Итак, политические вопросы, поднимаемые ориентализмом, сводятся к следующему: какие еще виды интеллектуальной, эстетической, научной и культурной энергии пошли на создание империалистической традиции, подобной ориенталистской? Каким образом филология, лексикография, история, биология, политическая и экономическая теория, романистика и лирическая поэзия оказались на службе в широком смысле империалистического мировоззрения ориентализма? Какие изменения, модуляции, уточнения, даже революции происходят в ориентализме? Каков в этом контексте смысл оригинальности, непрерывности, индивидуальности? Как ориентализм переносит или воспроизводит себя от эпохи к эпохе? В конце концов, каким образом мы можем рассматривать культурно-исторический феномен ориентализма как вид
2.
Мне казалось глупым пытаться составить энциклопедический исторический нарратив[108] об ориентализме, во-первых, потому, что если бы моим руководящим принципом была «европейская идея Востока», то материал, с которым мне пришлось бы иметь дело, был бы практически безграничным; во-вторых, потому, что сама нарративная модель не соответствовала моим описательным и политическим интересам; в-третьих, потому, что в таких книгах, как «Восточное Возрождение» Раймона Шваба[109], «Арабские исследования в Европе с начала XX столетия» Иоганна Фюка[110], а также в недавней работе Дороти Метлицки[111] «Арабская тема в средневековой Англии»[112] уже задан энциклопедический подход к определенным аспектам европейско-восточных отношений, таким образом, задача перед критиком в общем политическом и интеллектуальном контексте, который я обрисовал выше, стоит иная.

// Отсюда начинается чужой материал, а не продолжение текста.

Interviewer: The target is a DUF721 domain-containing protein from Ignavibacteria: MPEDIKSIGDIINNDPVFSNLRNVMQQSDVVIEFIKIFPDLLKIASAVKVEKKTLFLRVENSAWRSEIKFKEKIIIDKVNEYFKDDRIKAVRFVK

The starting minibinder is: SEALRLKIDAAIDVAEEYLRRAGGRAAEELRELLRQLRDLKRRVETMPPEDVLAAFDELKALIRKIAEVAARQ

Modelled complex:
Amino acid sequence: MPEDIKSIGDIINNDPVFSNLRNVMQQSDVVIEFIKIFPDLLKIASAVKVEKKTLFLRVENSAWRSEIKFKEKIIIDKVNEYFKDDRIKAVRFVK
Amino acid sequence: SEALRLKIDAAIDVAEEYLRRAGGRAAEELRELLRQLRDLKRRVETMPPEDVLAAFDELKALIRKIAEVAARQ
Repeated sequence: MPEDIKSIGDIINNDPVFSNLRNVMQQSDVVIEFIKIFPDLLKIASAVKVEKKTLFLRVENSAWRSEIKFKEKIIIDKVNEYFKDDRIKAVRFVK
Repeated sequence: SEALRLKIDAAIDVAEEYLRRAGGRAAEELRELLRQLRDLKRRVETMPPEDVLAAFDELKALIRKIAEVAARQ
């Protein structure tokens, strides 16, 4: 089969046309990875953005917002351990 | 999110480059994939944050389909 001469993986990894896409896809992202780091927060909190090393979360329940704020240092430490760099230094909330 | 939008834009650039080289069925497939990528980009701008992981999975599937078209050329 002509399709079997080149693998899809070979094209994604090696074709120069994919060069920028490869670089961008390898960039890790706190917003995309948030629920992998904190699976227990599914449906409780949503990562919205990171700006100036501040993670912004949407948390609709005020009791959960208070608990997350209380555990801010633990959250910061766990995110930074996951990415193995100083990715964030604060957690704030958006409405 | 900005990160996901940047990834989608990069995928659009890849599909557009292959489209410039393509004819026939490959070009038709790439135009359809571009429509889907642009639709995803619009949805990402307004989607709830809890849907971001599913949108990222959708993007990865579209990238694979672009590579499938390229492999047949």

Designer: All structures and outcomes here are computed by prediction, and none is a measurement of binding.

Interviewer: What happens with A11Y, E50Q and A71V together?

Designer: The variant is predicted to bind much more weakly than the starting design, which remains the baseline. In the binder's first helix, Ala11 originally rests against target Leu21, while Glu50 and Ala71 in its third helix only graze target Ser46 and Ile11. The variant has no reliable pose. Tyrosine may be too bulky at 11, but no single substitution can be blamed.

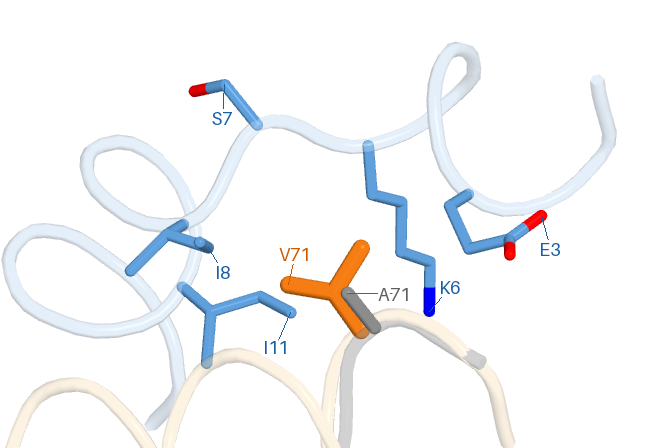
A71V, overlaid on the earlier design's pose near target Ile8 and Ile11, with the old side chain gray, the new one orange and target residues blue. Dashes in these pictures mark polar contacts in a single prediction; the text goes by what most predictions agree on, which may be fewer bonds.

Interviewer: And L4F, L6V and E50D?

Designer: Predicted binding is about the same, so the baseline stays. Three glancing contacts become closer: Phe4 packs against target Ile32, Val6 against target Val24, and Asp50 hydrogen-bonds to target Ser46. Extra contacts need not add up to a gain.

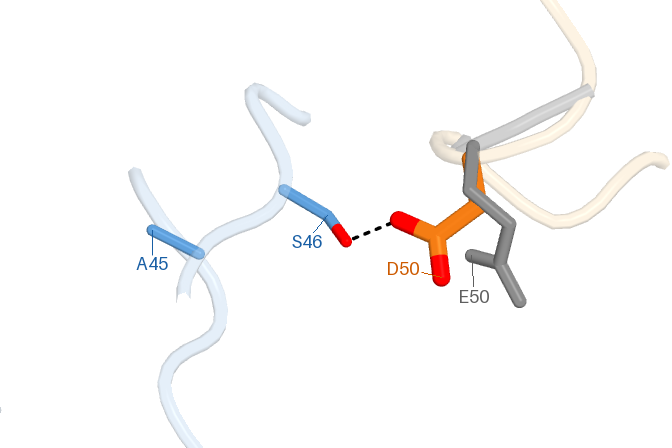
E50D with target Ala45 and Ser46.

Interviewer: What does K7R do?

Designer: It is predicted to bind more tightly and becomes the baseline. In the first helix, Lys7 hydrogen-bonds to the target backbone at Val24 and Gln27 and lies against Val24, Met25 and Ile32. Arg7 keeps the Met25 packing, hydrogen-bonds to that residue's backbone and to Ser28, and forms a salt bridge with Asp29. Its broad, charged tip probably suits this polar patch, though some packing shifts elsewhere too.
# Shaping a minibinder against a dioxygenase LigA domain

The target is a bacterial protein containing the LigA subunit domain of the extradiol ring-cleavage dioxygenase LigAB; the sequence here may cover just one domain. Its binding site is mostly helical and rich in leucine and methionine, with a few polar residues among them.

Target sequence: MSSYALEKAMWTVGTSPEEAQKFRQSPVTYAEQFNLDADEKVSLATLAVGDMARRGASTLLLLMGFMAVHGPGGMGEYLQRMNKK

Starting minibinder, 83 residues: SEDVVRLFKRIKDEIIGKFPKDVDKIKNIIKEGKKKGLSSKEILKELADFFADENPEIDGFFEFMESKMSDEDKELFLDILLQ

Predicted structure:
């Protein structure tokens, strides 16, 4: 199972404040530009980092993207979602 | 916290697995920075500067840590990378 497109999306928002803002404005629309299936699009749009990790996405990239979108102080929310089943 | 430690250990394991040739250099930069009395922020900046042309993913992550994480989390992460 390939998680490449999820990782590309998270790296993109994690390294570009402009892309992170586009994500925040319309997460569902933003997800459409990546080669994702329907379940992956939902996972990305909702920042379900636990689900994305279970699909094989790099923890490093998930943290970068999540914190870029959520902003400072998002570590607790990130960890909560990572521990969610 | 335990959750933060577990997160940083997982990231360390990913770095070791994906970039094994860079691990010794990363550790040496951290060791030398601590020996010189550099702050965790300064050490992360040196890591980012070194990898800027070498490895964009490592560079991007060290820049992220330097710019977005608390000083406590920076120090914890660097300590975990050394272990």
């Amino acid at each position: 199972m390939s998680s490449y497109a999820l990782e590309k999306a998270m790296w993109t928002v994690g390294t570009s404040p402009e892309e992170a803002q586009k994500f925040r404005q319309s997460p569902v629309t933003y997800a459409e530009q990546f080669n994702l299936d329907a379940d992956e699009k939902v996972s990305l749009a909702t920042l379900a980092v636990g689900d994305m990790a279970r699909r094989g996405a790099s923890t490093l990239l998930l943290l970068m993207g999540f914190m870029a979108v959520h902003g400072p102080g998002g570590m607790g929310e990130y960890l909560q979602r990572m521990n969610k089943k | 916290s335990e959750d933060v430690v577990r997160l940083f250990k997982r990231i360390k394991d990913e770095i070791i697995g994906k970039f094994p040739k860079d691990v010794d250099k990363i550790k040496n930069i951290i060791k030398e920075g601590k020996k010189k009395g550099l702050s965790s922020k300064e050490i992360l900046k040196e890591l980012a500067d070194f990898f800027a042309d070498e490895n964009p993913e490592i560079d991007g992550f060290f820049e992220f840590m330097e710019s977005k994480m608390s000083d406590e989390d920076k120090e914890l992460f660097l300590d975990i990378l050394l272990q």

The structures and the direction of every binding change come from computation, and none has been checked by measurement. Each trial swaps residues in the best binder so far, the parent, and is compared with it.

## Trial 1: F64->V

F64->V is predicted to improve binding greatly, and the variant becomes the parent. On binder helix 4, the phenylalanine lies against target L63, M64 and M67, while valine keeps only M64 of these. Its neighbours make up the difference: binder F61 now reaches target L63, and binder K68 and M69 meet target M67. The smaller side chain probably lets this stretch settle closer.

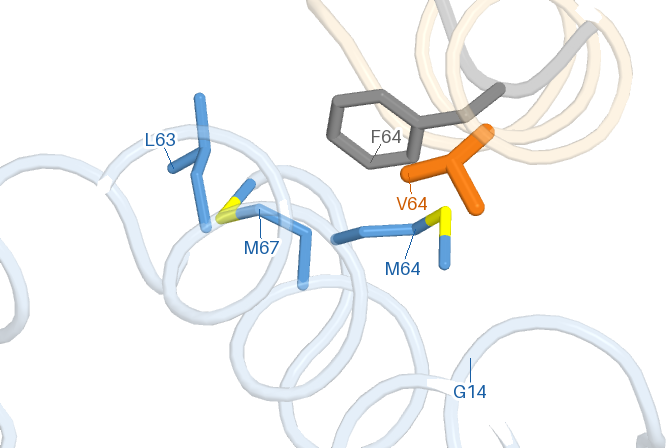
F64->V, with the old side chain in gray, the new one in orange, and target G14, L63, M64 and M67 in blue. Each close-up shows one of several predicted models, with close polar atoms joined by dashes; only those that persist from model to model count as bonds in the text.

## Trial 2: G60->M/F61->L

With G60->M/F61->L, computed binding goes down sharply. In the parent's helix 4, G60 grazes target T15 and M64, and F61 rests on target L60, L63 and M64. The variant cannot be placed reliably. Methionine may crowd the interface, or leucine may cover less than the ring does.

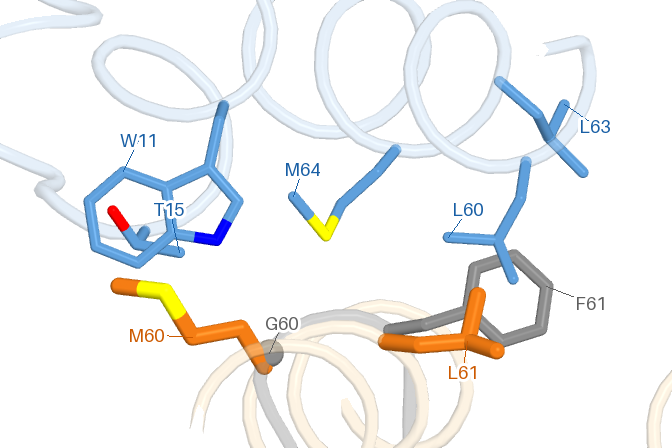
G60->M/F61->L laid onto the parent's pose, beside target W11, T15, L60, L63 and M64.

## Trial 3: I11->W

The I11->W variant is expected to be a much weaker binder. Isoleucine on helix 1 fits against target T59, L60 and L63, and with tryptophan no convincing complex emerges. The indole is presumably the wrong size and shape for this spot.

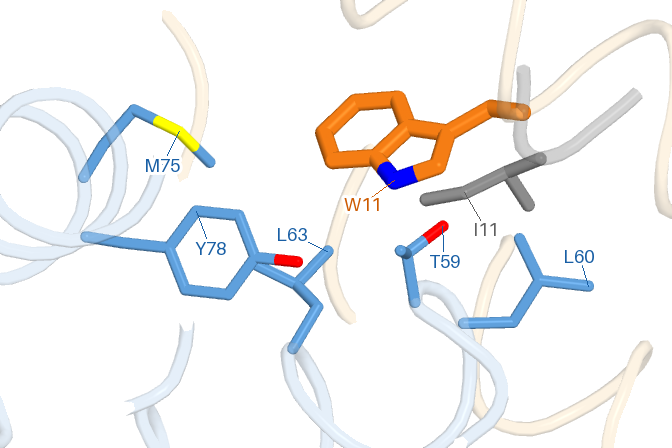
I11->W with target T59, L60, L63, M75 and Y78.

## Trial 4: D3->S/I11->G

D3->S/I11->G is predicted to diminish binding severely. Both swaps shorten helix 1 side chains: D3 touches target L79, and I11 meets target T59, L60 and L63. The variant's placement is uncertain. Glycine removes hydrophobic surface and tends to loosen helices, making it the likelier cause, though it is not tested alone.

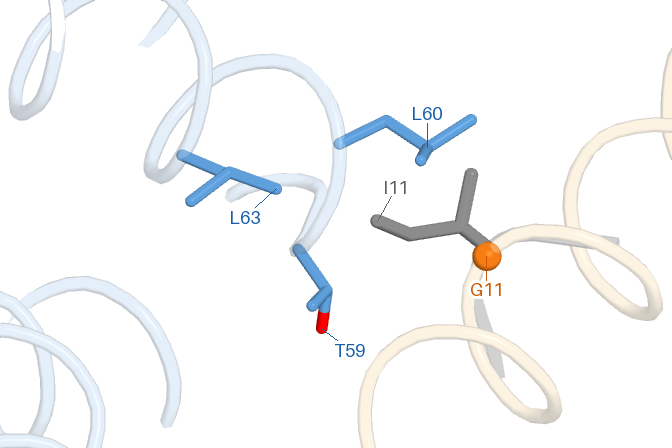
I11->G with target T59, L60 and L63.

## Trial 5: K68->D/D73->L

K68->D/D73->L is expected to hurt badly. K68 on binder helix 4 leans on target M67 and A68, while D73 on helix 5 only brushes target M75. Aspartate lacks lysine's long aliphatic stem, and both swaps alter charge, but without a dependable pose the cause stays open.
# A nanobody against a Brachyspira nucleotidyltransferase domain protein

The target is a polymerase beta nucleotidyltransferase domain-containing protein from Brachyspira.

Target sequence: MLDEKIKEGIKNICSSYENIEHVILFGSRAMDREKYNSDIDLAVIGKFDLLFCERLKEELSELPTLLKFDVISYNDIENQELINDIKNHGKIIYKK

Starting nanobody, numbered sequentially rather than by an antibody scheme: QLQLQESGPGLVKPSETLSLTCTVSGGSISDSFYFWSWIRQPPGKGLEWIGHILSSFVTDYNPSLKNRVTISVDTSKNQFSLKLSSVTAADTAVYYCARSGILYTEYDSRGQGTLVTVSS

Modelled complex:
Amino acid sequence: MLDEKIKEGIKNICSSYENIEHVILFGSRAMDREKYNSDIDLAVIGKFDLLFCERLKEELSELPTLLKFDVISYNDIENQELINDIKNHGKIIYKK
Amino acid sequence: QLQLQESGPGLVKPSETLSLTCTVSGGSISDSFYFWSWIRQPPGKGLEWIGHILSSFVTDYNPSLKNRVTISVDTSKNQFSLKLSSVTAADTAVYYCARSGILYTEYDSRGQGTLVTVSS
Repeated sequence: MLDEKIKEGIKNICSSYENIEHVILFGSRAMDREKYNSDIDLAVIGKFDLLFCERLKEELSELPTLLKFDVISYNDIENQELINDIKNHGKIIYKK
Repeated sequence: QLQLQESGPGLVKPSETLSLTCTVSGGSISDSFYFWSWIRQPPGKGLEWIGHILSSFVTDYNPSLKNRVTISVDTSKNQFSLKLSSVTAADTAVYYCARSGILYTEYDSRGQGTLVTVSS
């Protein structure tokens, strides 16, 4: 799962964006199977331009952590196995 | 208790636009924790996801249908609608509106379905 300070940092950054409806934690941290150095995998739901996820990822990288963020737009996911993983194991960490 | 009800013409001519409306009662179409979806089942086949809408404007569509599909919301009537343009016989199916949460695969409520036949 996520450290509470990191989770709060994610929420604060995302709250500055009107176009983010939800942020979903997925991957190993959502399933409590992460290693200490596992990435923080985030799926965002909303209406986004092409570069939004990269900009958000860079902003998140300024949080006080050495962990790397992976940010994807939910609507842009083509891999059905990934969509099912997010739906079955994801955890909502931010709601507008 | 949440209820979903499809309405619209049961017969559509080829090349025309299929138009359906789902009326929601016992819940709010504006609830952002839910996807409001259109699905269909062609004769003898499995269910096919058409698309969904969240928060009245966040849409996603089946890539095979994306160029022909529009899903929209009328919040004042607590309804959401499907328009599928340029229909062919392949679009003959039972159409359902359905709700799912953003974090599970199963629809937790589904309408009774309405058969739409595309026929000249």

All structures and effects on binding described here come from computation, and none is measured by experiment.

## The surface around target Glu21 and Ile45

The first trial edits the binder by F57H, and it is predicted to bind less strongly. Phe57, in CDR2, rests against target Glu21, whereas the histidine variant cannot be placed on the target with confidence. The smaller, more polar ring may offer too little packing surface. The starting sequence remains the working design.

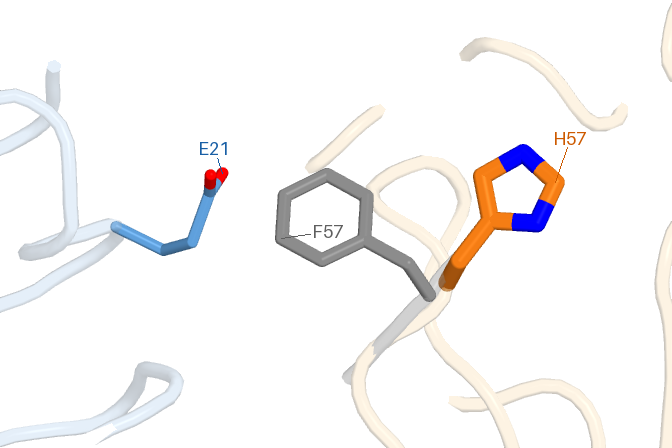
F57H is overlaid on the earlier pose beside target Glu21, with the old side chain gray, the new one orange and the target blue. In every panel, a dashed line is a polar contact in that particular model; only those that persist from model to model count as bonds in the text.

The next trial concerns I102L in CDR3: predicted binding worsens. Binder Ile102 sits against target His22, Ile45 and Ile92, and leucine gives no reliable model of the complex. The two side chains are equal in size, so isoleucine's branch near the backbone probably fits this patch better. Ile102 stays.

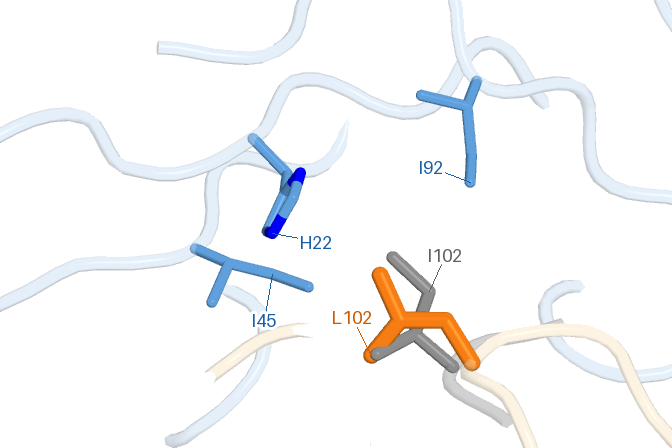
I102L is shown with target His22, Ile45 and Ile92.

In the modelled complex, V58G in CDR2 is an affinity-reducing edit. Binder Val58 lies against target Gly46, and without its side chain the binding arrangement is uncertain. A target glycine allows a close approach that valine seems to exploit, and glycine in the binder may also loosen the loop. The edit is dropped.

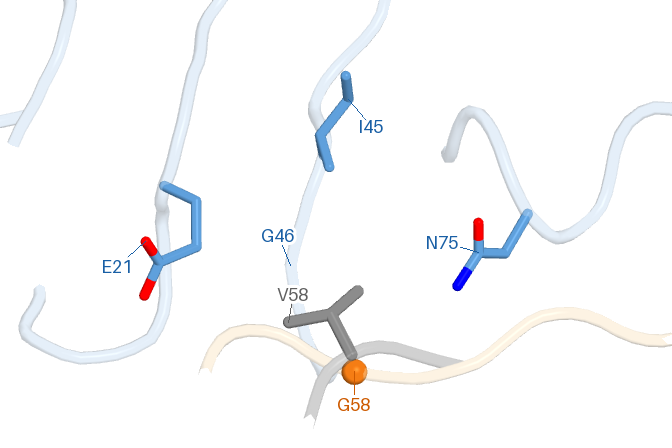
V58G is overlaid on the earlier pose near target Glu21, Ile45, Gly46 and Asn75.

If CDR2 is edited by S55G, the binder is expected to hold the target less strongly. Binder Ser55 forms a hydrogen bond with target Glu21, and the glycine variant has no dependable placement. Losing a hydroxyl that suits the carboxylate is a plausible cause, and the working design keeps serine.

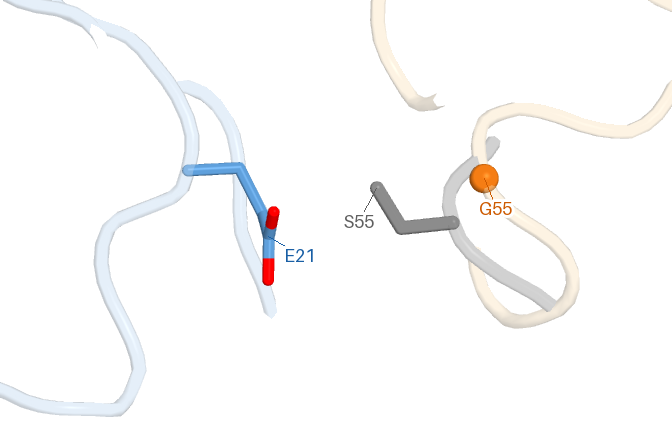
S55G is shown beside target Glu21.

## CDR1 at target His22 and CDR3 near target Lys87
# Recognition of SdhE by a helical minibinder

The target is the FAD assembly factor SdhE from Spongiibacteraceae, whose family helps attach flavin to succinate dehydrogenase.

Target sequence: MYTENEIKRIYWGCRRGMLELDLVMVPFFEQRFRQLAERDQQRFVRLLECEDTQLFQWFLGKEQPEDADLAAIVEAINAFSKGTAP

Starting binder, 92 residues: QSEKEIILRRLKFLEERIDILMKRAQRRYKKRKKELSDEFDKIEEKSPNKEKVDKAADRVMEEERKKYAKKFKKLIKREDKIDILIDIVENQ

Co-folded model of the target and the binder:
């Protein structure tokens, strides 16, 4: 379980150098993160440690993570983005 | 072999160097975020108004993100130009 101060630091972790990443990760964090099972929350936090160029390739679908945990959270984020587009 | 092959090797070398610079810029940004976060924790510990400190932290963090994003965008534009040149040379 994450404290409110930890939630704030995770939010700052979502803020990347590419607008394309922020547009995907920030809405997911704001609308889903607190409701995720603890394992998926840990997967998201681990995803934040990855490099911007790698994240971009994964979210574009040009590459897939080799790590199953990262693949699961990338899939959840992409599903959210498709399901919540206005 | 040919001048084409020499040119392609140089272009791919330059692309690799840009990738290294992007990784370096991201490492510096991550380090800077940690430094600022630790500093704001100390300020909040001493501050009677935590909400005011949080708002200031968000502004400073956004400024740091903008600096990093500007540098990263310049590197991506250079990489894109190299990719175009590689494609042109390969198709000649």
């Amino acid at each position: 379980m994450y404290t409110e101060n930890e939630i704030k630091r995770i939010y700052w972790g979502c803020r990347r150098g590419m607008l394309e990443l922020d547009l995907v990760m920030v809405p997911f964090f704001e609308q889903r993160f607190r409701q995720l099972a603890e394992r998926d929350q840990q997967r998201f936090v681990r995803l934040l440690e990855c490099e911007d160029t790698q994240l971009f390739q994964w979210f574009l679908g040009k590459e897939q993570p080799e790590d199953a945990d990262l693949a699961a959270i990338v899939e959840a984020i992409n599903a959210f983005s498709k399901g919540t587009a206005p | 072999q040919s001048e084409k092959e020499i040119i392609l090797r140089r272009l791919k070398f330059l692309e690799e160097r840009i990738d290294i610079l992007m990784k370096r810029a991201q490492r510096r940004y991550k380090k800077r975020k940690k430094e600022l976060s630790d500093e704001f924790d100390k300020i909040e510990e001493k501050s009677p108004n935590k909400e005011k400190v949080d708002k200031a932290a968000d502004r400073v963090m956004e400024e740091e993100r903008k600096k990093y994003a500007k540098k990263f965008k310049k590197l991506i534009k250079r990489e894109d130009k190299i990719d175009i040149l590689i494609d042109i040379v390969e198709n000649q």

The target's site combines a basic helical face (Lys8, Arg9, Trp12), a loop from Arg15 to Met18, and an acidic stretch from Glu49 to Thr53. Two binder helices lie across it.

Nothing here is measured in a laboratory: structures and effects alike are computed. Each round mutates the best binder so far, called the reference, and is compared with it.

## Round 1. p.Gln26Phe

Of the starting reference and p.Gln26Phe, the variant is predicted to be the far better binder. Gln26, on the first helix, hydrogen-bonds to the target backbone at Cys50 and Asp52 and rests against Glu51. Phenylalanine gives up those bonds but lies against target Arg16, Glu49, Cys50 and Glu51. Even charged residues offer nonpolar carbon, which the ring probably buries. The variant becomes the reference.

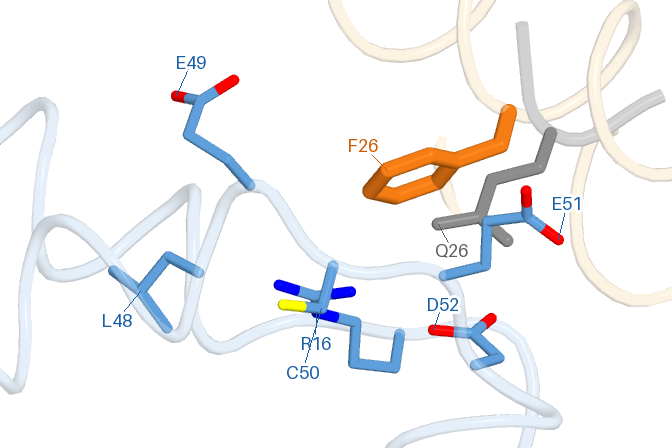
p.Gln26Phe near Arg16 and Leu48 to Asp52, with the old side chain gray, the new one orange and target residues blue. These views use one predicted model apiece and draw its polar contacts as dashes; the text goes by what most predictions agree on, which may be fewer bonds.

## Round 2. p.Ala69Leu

Всё еще оставалась задача сократить обширный архив[113] до обозримых размеров и, что более важно, выявить природу интеллектуального порядка внутри этой группы текстов, не следуя при этом бездумно порядку хронологическому. Поэтому моей отправной точкой стал британский, французский и американский опыт Востока, взятый как единое целое[114], то, что сделало этот опыт возможным с точки зрения исторического и интеллектуального фона, и то, какими были качество и характер этого опыта. По причинам, которые я сейчас назову, я ограничил этот и без того ограниченный (но всё еще необычайно большой) круг вопросов англо-франко-американским опытом взаимодействия с арабами и исламом, с которыми в течение почти тысячи лет ассоциировался Восток. После этого сразу же кажется отрезанной большая часть Востока – Индия, Япония, Китай и другие части Дальнего Востока: не потому, что эти регионы не были важны (они, очевидно, были), а потому, что можно говорить об опыте Европы, Ближнего Востока или ислама отдельно от опыта Дальнего Востока. Тем не менее в определенные моменты общеевропейской истории интереса к Востоку отдельные части Востока, такие как Египет, Сирия и Аравия, не могли обсуждаться без вмешательства Европы в дела более отдаленных частей, из которых самыми значимыми являются Персия и Индия; примечательной является связь Египта и Индии, обоснованная интересами Британии XVIII и XIX веков. Так же, как и роль Франции в расшифровке Зенд-Авесты[115], верховенство Парижа в изучении санскрита в первом десятилетии XIX столетия[116].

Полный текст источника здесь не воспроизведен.